Let's say humans have finally made a successful colony on Mars, how useful would bitcoin be to transfer value between Earth and Mars?
If you're talking about the Bitcoin blockchain in its current form, it will restrict mining to one of both planets.
Bitcoin's assumptions include a block propagation time between miners is negligible compared to the interblock time (10 minutes). We've already seen the effects of a few seconds block propagation time on Earth: miners being forced to build upon each other's work without validating, to avoid orphaning during that time. This incentive encourages centralization, hurts Bitcoin's security (especially for light clients), and makes mining (even) less permissionless to enter.
The distance between Earth and Mars can be up to 401 million km, when they're on opposite sides of the Sun. Following the laws of relativity, it is fundamentally impossible to communicate between them in less than 22 minutes in that case. A propagation time of 22 minutes would utterly destroy any ability to mine on both sides. As there is a delay of 22 minutes before Earth can mine on top of a block created by Mars, or the other way around, but not when a planet mines on top of a block created by itself, you would end up with an almost persistently forked chain between the two. The slower planer would eventually always switch over to that of the faster planet, making the faster planet win far more blocks than proportional to its hashrate. Effectively, the delay between the two planets turns mining into a race rather than a lottery.

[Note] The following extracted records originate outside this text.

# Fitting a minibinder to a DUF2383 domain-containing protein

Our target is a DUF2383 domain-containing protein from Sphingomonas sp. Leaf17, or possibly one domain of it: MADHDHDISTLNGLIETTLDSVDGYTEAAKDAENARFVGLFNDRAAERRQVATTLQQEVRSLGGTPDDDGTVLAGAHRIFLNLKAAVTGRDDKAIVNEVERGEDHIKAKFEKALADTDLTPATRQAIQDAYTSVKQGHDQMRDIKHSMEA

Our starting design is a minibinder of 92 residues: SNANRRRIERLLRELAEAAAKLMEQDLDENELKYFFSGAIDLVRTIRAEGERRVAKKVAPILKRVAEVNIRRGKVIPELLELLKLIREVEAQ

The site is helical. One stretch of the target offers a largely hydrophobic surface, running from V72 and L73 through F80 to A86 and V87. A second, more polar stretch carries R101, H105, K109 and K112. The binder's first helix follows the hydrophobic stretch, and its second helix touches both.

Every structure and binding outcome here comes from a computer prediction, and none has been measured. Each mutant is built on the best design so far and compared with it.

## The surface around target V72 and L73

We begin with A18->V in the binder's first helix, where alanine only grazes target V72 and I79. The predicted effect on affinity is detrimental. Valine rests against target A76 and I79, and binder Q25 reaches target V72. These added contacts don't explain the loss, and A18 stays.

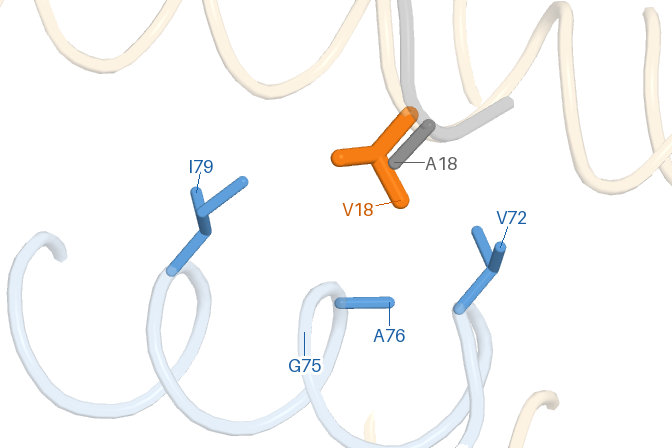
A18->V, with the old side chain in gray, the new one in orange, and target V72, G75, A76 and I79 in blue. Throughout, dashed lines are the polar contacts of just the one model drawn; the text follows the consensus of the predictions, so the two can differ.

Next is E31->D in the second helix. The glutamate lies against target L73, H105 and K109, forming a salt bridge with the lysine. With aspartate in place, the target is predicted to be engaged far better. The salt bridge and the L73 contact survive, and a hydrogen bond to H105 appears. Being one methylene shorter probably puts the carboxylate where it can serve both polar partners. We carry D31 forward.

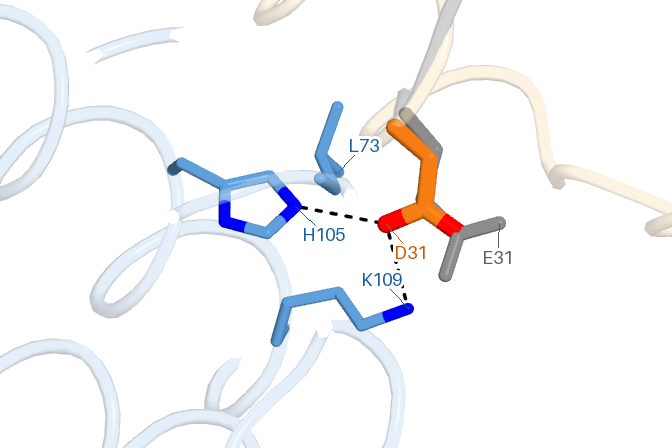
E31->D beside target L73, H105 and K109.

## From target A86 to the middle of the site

And if it won't work with the current implementation, what would need to be changed in order for btc to be used interplanetary?
The above issue could probably be solved by using a chain with a ~1 week interblock time rather than 10 minutes, to compensate for the larger propagation time.
If we're fine with mining being controlled by one of both planets (effectively giving that planet the arbitrarily censor the other planet's transactions), it would probably work fine.
There are other issues though; another problem is partitioning. Bitcoin strongly relies on peers in the network to be able to communicate without ending up on their own islands of connectivity. There would need to be multiple independent communication links between the two planets to avoid a partition between Earth and Mars. If mining is knowingly on one side, the worst effect of a connectivity failure is just the lack of ability to see confirmations on the other side, though it may take hours (=a few roundtrips) to notice this.